Hillsborough sheriff's Deputy Larry Morrell pulled over the 26-year-old woman after she crashed into an apartment gate on Brandon's Regency Avenue.

He shined a light in her eyes and asked her to track its movement. She couldn't.

"It looked like a pingpong game going on with her eyes," Morrell said.

Typically, only an extremely inebriated driver would fail the test so badly, he said.

But the woman's breath test showed a blood alcohol content of just 0.09 percent, slightly above the 0.08 level at which the state presumes impairment.

So while processing her arrest, Morrell asked her whether she had taken any drugs.

Yes, she admitted. She'd been at a party at a hotel in Brandon and had taken some Xanax, a prescription antianxiety pill.

Law enforcement officers increasingly encounter drivers impaired by dangerous combinations of alcohol and Xanax.

In Pinellas County last year, it was the most commonly detected prescription drug among those arrested for impaired driving, according to the Pinellas-Pasco Medical Examiner's Office, which tracks the statistics. The drug was found in 177 drivers suspected of driving under the influence.


That's a sharp increase from 1998, when the drug turned up in just four cases. Then, experts say, doctors were writing prescriptions much less frequently.

The drug isn't as potent as methadone, and not as well known as painkillers like OxyContin. But it is widely prescribed and reacts so strongly with alcohol that people taking Xanax become incapacitated with fewer drinks.

The drug, known generically as alprazolam , exacerbates alcohol's intoxicating effect.

"One plus one may equal three or more," said Dr. Raphael Miguel, the program director of pain medicine at the University of South Florida College of Medicine.

A drug on the rise

Xanax, also used to treat panic disorders, gives users a feeling of euphoria, said Dr. Bruce Goldberger, a toxicologist and director of forensic medicine at the University of Florida College of Medicine.

"That's why it's abused," he said.

The pills can be bought from friends who have prescriptions or illegally from an online pharmacy advertising "Anxiety Drugs with Discounts this Week!!!" But the drug is widely available legally, too.

Alprazolam is the fifth-most-commonly prescribed drug in America, according to data from IMS Health, a health care information company. In 2006, 37.5 million presprescriptions for it were dispensed, up from 29.9 million in 2002.

"People aren't any more anxious," Goldberger said. "But patients are being prescribed more and more medication in the past decade."

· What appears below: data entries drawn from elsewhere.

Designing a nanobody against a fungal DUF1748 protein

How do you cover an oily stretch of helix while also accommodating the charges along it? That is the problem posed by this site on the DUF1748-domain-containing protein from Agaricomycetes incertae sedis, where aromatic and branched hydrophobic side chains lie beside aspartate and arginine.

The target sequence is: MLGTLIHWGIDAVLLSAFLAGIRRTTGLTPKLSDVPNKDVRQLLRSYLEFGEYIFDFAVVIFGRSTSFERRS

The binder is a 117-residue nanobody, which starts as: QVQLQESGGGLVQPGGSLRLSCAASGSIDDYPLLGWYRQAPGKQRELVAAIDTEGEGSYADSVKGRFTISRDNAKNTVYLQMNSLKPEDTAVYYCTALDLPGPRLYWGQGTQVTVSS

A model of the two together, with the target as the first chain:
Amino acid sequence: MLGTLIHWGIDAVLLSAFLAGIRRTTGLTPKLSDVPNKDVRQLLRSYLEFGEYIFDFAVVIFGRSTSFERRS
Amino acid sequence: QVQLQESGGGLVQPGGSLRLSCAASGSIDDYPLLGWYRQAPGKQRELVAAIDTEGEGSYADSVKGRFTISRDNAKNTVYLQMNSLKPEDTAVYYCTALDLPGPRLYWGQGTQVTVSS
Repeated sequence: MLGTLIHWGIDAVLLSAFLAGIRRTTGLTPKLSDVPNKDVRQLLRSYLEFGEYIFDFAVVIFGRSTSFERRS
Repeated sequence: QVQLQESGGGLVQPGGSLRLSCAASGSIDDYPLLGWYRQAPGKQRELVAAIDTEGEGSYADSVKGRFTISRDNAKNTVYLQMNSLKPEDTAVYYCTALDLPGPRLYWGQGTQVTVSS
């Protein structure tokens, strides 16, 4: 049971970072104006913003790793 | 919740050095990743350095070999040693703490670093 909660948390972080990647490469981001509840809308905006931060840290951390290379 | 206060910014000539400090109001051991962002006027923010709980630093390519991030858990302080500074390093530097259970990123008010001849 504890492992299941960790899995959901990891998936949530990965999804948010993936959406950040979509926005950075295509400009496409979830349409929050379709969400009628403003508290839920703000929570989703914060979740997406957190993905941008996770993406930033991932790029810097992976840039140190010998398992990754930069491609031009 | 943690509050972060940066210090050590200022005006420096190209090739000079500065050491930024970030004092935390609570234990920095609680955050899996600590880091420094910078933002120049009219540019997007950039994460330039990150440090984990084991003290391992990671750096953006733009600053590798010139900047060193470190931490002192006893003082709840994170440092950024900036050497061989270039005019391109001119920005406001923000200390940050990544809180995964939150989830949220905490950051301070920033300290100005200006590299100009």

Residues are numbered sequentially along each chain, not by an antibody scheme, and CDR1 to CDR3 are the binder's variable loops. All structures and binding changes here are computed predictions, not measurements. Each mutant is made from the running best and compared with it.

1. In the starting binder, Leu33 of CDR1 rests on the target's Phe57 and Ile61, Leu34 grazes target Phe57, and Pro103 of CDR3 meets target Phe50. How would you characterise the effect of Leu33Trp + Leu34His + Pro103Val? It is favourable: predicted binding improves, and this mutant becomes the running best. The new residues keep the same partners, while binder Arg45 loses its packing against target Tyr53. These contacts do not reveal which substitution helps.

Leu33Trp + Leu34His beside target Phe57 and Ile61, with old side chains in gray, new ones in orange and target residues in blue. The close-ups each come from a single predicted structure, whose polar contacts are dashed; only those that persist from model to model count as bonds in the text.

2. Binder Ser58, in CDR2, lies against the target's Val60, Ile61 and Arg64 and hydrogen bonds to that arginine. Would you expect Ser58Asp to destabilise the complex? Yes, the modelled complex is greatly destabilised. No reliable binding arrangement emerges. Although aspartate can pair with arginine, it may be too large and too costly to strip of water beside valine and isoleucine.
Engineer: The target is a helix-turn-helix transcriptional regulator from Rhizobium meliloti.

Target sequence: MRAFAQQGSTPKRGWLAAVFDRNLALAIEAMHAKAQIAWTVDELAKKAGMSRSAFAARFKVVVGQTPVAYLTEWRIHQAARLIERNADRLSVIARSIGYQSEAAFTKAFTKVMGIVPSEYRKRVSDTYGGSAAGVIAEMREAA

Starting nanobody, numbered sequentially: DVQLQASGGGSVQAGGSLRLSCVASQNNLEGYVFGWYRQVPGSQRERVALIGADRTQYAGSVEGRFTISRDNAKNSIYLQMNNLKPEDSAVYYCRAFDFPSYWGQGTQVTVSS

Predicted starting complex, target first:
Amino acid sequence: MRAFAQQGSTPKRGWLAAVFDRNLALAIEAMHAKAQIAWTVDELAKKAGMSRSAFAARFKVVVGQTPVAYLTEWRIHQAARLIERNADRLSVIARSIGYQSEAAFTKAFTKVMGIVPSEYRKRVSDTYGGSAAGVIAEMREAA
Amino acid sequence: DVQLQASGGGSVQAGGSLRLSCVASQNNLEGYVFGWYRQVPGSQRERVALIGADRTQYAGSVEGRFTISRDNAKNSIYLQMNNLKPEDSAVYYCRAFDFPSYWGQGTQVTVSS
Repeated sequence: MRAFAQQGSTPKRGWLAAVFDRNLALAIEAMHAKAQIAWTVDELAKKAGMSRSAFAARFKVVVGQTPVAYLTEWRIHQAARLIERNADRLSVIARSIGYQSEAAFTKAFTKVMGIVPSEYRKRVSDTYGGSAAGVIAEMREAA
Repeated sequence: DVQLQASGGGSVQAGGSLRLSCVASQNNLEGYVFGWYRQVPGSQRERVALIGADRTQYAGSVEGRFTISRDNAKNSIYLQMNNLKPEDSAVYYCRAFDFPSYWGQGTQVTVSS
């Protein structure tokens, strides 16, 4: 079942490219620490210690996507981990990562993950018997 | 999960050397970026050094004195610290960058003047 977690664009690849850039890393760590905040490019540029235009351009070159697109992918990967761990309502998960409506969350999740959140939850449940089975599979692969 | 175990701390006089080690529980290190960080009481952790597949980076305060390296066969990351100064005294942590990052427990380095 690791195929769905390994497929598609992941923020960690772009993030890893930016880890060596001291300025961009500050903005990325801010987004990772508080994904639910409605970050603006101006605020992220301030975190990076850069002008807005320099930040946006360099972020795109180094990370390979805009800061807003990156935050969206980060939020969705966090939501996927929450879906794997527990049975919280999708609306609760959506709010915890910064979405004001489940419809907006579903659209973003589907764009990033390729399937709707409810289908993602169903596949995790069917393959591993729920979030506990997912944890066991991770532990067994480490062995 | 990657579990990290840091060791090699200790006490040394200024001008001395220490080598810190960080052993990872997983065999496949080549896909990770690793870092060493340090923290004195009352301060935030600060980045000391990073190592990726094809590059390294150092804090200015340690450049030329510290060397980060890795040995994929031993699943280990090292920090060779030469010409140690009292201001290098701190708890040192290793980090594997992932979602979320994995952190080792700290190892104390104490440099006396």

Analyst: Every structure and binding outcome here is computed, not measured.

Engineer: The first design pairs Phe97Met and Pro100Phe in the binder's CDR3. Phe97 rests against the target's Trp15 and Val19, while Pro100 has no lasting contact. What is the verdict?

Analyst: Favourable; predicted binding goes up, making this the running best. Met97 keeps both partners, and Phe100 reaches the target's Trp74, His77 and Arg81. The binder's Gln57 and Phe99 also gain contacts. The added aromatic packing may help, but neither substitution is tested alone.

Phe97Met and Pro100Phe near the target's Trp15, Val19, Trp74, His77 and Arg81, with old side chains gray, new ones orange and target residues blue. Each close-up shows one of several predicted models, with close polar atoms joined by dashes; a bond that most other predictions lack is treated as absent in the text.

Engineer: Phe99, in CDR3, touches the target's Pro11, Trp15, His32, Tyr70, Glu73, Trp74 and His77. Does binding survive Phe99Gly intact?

Miguel prescribes Xanax infrequently, but when he does, he tells patients about the drug's anesthetic effect, which can cause fuzzy memories, and warns them that the pills may make them drowsy.

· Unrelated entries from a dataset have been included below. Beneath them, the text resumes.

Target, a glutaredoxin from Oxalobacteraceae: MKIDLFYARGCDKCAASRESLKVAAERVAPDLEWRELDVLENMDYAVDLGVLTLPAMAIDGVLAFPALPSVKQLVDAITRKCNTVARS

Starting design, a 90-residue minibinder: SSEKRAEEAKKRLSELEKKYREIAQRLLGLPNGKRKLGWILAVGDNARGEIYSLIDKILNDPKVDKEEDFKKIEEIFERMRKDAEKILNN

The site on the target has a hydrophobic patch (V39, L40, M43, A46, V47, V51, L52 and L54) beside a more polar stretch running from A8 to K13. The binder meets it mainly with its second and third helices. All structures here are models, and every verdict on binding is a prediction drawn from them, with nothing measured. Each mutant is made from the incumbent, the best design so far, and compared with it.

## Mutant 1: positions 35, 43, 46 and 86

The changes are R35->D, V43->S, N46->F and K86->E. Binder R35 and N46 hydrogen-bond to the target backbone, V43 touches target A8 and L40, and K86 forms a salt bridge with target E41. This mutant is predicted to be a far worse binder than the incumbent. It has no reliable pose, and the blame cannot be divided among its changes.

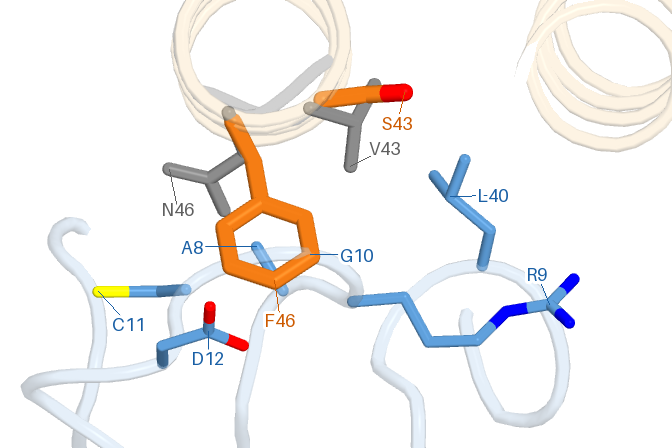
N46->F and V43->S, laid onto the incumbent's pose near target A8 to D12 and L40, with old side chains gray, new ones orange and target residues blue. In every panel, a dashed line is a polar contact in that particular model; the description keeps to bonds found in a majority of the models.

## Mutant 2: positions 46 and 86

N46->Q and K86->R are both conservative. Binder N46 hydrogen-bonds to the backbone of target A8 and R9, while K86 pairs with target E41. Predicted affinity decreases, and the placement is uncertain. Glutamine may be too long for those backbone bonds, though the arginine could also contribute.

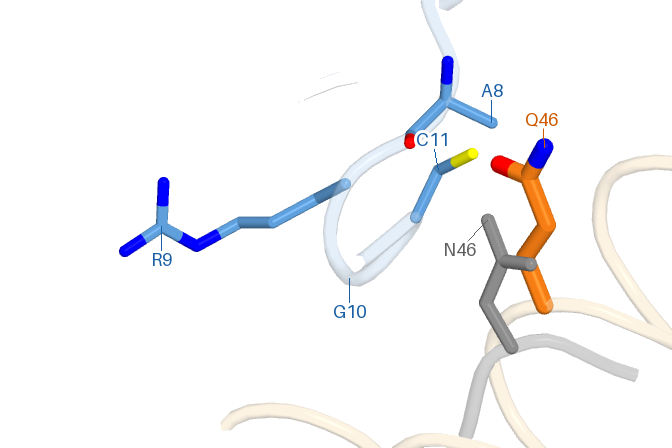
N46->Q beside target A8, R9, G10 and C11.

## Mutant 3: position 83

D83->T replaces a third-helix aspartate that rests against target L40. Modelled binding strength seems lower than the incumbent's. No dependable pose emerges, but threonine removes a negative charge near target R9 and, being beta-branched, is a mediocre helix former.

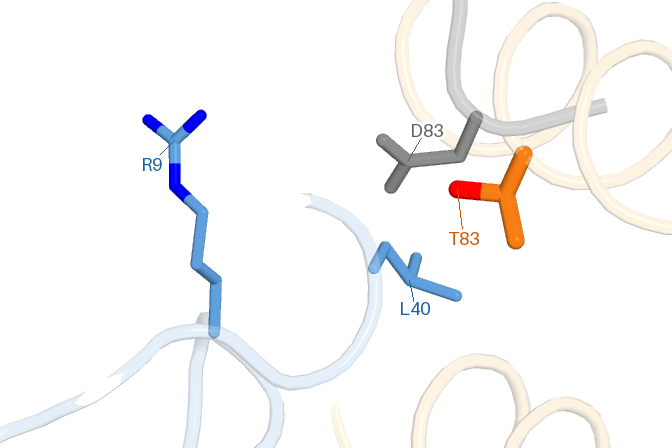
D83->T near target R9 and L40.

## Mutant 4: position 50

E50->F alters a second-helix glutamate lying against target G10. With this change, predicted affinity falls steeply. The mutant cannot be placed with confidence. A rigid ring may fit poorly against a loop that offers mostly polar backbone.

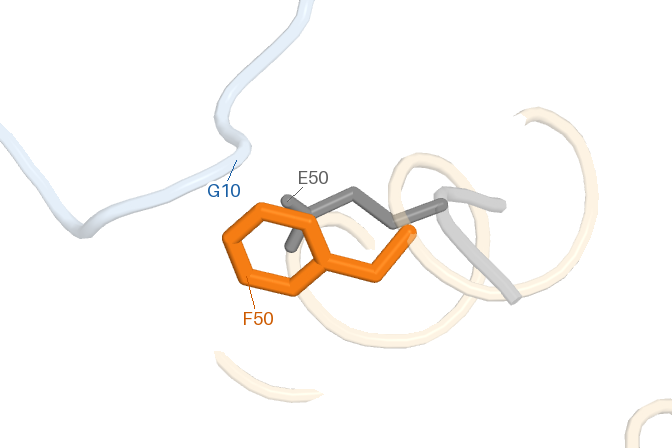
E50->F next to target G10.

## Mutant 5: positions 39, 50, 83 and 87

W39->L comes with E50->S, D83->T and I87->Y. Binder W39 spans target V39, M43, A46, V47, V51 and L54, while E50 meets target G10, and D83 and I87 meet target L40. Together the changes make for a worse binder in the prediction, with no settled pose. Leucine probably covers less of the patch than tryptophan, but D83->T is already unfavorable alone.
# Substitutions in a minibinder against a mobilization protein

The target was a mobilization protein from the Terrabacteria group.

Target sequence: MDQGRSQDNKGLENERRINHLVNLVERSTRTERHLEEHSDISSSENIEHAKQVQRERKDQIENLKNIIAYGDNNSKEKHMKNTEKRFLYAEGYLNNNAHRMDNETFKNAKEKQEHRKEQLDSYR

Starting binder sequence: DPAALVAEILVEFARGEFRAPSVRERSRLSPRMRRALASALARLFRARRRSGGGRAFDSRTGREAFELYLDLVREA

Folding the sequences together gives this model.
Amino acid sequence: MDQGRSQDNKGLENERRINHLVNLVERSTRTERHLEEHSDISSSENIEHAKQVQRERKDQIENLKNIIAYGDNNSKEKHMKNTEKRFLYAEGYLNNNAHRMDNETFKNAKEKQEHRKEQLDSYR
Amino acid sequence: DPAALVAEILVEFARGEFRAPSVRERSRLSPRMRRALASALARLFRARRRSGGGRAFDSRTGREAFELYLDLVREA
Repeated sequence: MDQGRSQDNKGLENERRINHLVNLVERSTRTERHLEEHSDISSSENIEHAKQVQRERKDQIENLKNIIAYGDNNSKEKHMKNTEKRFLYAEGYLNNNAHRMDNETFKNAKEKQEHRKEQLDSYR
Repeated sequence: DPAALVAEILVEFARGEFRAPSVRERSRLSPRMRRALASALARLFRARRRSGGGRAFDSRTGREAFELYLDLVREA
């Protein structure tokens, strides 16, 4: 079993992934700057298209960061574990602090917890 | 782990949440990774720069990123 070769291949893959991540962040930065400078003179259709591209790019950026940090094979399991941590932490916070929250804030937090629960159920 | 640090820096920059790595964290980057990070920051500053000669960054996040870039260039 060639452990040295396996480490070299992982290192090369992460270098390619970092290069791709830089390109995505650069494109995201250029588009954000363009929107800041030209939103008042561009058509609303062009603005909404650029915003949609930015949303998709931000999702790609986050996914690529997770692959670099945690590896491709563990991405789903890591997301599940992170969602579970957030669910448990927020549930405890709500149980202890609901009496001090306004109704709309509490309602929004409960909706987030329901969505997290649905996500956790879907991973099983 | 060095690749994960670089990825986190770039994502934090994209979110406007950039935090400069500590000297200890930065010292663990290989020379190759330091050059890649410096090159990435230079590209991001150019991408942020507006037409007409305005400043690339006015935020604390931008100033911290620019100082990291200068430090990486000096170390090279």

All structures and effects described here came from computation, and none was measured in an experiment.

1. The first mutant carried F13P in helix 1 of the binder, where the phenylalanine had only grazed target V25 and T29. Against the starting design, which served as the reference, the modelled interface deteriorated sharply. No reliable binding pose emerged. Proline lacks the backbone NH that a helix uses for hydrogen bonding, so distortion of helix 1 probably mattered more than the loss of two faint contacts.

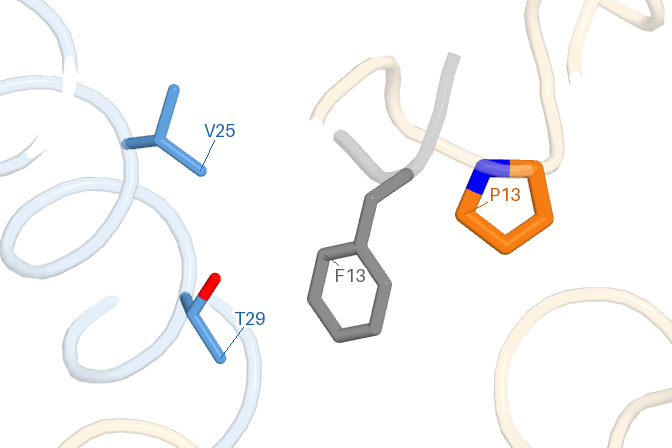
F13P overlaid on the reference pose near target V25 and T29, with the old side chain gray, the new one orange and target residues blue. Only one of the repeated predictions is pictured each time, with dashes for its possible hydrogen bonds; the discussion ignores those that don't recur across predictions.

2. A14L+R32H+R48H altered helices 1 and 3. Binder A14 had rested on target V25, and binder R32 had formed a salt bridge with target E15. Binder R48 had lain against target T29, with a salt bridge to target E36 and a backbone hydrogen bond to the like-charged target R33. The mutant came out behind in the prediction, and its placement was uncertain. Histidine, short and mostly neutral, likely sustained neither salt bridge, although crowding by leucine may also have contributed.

"I prefer to start them on a weekend when they don't have job responsibilities, so they get a good idea of how they're going to feel on the medication," he said.

Patients starting on the drug may take doses of 0.25 or 0.5 milligrams, Miguel said.

Those doses can seem far less potent than the 80- or 160-milligram doses of OxyContin, a frequently abused painkiller, making it easy for someone to take too much of it.

"Doctors prescribe it for three times a day, but for patients with true anxiety, that's not enough, so they end up popping it four or five times a day," Miguel said. "It's easy to spill over into the next effect of oversedation."

Last year, 456 people overdosed on alprazolam, according to a report by the Florida Medical Examiners Commission, making it the fourth-most common cause of overdose, after cocaine, methadone and oxycodone, the generic name for OxyContin.